Transcribe, word for word and without additions, each line below from the one containing "Starting nanobody, numbered" through the one containing "Predicted complex (target, then", both ends included.

--- Data Enclosed Below ---

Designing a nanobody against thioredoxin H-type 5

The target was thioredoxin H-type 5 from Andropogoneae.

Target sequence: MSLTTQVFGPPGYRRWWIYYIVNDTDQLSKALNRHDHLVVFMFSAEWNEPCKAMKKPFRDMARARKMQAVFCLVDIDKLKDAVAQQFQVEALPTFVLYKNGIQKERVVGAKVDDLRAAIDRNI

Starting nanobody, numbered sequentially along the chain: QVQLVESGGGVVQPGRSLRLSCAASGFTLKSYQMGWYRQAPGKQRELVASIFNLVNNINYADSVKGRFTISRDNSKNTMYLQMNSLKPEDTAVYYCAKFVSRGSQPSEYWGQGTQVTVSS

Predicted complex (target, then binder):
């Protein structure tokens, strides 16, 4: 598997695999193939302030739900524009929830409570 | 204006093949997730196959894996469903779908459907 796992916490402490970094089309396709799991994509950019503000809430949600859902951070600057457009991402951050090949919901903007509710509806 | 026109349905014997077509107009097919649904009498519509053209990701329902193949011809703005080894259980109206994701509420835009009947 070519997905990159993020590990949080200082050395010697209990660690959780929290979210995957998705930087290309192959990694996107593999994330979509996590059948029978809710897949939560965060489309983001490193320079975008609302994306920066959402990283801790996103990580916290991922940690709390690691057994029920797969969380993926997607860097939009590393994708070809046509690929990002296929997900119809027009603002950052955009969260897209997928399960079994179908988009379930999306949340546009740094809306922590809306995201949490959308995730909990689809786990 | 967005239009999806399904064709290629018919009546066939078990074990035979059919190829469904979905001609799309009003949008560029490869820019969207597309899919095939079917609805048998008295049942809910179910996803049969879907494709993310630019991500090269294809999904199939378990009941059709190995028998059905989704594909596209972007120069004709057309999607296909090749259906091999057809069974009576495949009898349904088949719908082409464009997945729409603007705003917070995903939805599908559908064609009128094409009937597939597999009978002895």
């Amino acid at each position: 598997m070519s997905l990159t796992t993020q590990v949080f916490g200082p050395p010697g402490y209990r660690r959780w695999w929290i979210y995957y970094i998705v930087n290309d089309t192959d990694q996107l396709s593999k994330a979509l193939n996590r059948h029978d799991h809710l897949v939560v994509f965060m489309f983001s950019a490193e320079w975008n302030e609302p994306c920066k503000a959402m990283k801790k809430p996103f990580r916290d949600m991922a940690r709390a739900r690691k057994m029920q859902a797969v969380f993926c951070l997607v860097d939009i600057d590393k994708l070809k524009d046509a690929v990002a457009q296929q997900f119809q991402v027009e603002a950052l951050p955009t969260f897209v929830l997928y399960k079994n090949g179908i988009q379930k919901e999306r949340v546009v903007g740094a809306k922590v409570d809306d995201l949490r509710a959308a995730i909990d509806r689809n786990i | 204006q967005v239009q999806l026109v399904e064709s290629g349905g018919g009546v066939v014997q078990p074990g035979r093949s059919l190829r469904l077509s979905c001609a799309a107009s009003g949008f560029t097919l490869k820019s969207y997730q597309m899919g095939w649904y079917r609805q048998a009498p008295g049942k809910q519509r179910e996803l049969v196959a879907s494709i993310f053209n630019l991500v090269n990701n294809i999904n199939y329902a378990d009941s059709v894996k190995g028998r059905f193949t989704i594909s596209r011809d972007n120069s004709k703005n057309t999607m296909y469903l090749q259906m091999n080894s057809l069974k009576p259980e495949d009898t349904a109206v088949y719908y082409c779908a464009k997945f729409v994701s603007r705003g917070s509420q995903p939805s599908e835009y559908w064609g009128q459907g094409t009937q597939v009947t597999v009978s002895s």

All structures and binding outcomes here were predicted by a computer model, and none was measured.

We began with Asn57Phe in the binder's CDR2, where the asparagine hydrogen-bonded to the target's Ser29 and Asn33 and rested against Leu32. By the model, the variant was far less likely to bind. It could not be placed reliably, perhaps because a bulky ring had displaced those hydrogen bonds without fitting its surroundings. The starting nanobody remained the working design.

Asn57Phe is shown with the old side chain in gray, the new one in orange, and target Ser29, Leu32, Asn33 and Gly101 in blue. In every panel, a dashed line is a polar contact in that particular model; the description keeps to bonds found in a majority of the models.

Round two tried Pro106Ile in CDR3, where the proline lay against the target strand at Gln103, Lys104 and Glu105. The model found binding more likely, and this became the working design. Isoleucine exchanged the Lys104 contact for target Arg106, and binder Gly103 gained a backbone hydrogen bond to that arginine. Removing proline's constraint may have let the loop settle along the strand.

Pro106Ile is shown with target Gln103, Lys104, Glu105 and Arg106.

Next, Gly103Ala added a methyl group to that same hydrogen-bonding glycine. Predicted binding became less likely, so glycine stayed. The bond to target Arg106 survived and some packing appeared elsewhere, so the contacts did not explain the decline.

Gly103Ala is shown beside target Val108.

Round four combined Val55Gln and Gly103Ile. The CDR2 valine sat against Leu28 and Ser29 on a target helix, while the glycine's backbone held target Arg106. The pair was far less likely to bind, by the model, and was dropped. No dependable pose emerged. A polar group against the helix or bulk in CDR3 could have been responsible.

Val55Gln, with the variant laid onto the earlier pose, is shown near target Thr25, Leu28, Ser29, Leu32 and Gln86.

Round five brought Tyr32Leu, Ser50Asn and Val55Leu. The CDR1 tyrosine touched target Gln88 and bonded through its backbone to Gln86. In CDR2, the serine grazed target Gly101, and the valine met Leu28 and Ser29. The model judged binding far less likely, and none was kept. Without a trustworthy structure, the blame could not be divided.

--- End of Enclosed Data ---

• _The answer_:
Starting nanobody, numbered sequentially along the chain: QVQLVESGGGVVQPGRSLRLSCAASGFTLKSYQMGWYRQAPGKQRELVASIFNLVNNINYADSVKGRFTISRDNSKNTMYLQMNSLKPEDTAVYYCAKFVSRGSQPSEYWGQGTQVTVSS

Predicted complex (target, then binder):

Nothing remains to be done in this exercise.